Кейн пожимает плечами. - Пятнадцать миллиардов людей Земли желают жить не меньше прочих. Мы уже поняли, что не сможем остановить перемещение между вселенными; они всегда найдут путь в обход стены, которую мы строим. Тогда следующий выход - управлять этим. Мы можем сделать так, что ответственное и уважительное отношение к Дому станет выгодным. Когда люди начнут делать деньги, становясь хорошими ребятами, рынок плохих парней оскудеет. Верно?

- Это... возможно, - отвечает Дункан. - Только это и могу сказать. Не поймешь, пока сам не сделаешь.

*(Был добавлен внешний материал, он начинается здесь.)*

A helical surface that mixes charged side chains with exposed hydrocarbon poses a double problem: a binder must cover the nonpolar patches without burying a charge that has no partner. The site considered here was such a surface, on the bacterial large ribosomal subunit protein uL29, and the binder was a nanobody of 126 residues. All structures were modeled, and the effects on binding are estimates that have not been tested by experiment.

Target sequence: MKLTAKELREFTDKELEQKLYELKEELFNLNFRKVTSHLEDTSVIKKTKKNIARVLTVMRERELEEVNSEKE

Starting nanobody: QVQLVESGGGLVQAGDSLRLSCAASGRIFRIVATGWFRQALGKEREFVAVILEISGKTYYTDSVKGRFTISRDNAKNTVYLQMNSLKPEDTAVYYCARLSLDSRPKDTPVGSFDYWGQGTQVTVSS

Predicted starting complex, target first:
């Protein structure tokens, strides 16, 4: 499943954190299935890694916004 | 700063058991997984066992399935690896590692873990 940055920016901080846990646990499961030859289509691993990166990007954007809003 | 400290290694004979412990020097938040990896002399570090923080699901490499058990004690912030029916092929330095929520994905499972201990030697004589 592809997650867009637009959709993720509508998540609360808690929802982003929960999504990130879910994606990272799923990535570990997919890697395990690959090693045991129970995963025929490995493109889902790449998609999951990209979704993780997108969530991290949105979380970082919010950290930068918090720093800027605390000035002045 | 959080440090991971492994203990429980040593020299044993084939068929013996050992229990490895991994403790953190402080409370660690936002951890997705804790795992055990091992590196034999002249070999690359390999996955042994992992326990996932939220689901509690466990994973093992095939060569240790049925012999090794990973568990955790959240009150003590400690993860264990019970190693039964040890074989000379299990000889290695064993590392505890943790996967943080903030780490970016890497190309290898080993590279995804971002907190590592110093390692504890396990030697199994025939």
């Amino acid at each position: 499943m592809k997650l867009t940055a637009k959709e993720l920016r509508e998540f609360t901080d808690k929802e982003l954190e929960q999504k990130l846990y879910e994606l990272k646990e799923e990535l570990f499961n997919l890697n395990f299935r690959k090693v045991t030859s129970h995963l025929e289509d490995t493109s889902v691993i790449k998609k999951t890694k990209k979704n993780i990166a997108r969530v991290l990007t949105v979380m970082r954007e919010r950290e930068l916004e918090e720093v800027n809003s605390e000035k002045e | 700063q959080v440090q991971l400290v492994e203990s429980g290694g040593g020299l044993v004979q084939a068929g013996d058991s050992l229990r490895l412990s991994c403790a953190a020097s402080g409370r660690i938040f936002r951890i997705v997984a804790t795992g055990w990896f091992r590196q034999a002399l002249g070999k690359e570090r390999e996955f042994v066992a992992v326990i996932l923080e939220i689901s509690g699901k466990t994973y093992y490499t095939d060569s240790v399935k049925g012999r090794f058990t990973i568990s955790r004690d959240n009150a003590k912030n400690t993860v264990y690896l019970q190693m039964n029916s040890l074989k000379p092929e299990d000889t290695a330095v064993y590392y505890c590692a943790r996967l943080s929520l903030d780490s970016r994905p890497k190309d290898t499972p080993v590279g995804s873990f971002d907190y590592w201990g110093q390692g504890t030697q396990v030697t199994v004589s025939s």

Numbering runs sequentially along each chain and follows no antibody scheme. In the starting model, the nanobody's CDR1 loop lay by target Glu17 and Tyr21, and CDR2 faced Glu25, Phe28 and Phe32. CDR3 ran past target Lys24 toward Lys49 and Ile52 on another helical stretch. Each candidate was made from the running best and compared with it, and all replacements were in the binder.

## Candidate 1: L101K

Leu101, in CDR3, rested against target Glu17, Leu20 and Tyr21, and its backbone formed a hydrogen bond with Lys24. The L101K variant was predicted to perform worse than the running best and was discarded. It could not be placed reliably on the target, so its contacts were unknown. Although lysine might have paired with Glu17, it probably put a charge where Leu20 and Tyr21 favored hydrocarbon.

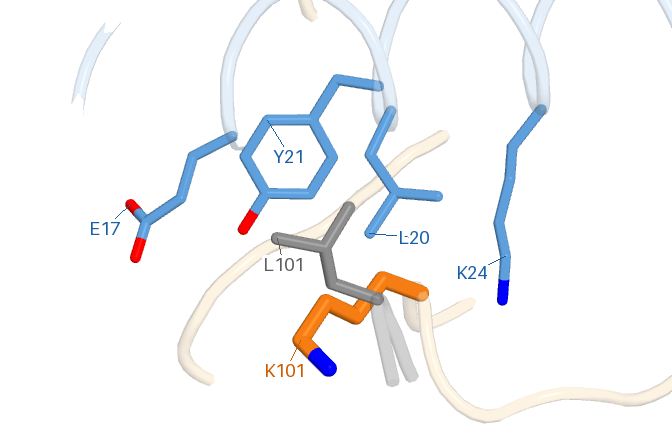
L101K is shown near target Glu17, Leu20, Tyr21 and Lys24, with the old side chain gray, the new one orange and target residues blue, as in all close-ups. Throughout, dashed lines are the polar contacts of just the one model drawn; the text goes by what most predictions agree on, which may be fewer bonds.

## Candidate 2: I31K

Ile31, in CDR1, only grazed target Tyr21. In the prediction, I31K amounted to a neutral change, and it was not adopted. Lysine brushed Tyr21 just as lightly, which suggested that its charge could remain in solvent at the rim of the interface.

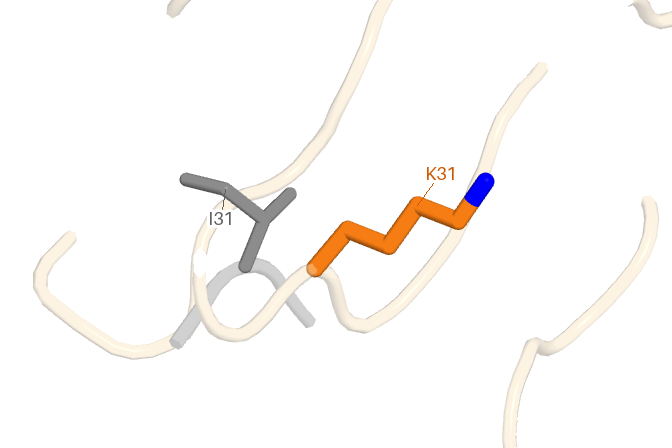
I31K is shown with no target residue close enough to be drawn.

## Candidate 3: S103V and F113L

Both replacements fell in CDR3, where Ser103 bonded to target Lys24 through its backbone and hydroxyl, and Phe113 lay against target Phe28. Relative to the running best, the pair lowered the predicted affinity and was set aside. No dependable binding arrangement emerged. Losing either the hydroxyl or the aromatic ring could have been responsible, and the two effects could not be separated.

- Вот что самое важное. До сей поры мы возились в песочнице. Я настраивал всё так тонко, как мог. Но едва Меч войдет в игру, все застынет. Мы можем использовать это для сплетения временем Ма'элКота, и он хотя бы не отменится прямо сейчас. Я ограничу Твои силы, но Ты останешься в игре.

- Полагаю, этот вариант лучше несуществования.

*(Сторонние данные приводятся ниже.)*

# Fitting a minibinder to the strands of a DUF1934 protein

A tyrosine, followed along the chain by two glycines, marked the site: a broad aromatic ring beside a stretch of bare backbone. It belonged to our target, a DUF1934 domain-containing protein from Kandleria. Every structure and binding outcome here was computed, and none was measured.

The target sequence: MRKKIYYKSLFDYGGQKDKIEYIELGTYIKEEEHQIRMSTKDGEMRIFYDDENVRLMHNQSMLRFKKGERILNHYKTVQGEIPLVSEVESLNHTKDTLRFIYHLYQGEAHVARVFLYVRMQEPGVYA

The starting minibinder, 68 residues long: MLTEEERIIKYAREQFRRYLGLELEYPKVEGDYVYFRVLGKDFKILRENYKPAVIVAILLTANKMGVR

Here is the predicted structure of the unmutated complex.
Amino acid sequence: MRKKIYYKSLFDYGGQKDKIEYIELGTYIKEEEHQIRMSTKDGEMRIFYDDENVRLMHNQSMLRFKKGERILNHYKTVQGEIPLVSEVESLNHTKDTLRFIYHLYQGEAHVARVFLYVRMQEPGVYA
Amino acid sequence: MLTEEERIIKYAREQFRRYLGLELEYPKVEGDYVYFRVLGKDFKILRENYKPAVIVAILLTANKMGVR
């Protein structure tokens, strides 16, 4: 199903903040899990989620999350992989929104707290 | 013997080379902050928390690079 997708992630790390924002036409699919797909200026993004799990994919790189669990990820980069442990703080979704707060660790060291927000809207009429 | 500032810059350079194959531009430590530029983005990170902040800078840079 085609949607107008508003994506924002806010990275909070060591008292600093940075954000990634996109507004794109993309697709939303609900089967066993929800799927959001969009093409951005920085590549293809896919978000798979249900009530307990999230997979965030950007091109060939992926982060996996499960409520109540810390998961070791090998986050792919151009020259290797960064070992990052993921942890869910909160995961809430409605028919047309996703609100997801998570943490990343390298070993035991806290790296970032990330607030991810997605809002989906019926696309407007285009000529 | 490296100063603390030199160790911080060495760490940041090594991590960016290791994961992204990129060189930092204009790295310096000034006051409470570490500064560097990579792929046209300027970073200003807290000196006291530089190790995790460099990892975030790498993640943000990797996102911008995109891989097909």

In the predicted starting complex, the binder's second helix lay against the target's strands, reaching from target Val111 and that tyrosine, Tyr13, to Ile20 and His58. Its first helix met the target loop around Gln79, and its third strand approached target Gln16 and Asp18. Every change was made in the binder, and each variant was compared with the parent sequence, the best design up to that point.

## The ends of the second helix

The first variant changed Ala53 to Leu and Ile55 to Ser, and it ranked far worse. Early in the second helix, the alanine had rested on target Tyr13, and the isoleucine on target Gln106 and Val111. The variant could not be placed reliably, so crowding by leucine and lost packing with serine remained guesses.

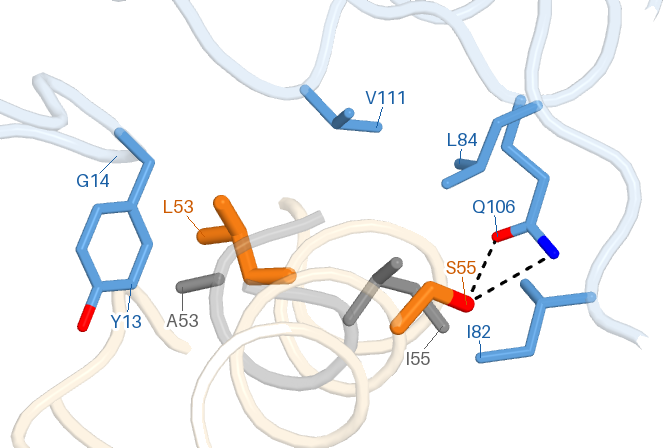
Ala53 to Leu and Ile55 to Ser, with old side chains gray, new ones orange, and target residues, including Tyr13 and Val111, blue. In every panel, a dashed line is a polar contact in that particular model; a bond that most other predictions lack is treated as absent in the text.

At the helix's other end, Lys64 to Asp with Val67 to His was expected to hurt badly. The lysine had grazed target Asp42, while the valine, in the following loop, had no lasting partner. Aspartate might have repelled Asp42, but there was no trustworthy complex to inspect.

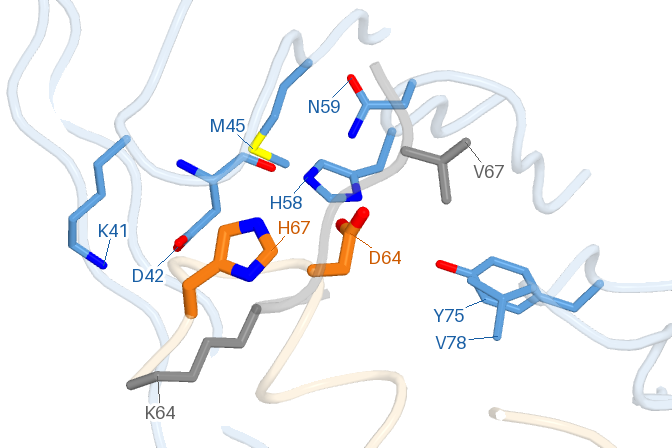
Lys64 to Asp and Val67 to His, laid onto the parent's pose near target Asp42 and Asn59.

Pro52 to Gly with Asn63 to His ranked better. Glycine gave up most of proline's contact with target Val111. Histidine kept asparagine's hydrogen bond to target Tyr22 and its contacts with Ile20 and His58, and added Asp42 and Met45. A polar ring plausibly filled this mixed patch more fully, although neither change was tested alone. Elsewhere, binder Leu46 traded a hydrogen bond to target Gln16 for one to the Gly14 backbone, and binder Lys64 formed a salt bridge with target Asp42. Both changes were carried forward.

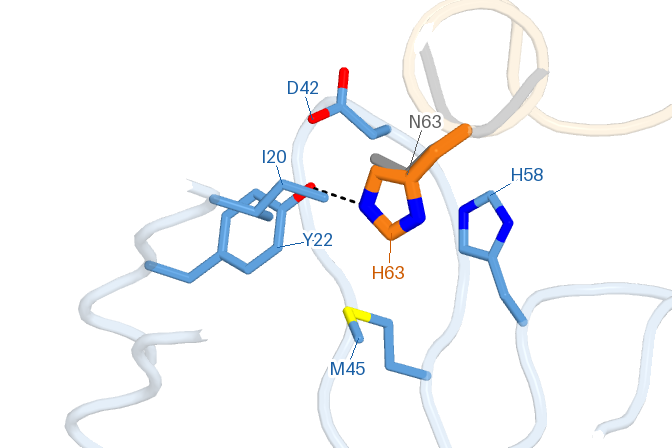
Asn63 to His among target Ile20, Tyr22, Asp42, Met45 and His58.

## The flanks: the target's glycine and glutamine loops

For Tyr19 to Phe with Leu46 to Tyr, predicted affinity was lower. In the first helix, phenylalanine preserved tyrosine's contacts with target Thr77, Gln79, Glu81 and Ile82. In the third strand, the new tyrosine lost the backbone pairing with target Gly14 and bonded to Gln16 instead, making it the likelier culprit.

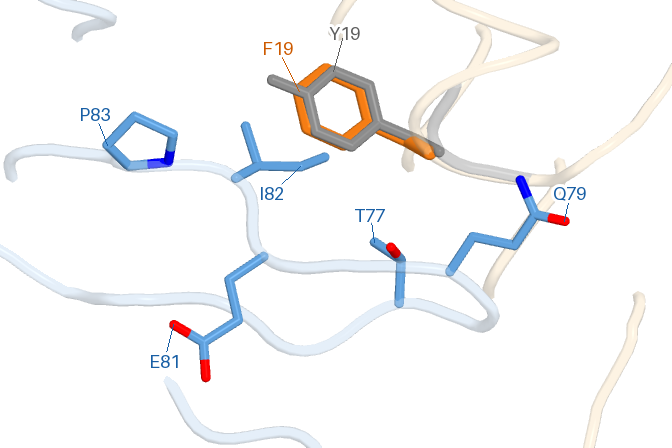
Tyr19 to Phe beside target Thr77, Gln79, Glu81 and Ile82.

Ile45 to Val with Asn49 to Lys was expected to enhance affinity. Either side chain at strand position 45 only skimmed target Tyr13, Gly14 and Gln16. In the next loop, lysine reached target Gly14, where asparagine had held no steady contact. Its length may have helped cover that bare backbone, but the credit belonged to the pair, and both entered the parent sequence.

- Ты всегда хотел власти, чтобы помогать людям. Она у тебя останется. И потребуется. Уверен, Шпиль обрушится.

- Шпиль?

- Вероятно. Ведь мы собираемся украсть силы обеих Истинных Реликвий, что его держат. Слушай, я обещал Кайрендал сокрушить хриллианцев так же, как сломал Черных Ножей. Если Ты не вмешаешься, это может стать не просто литературным образом.

Ма'элКот устрашен, но тут же задумывается.

- Кончай, - велит Кейн. - И даже не начинай.

- Не могу вообразить, что ты...

- Веди себя прилично. И ты, Пеллес. Все вы, трахнутые богосущности. Мы вступаем на территорию, которой нет на картах. Вы всё поняли?

И снова он всматривается в каждую пару глаз.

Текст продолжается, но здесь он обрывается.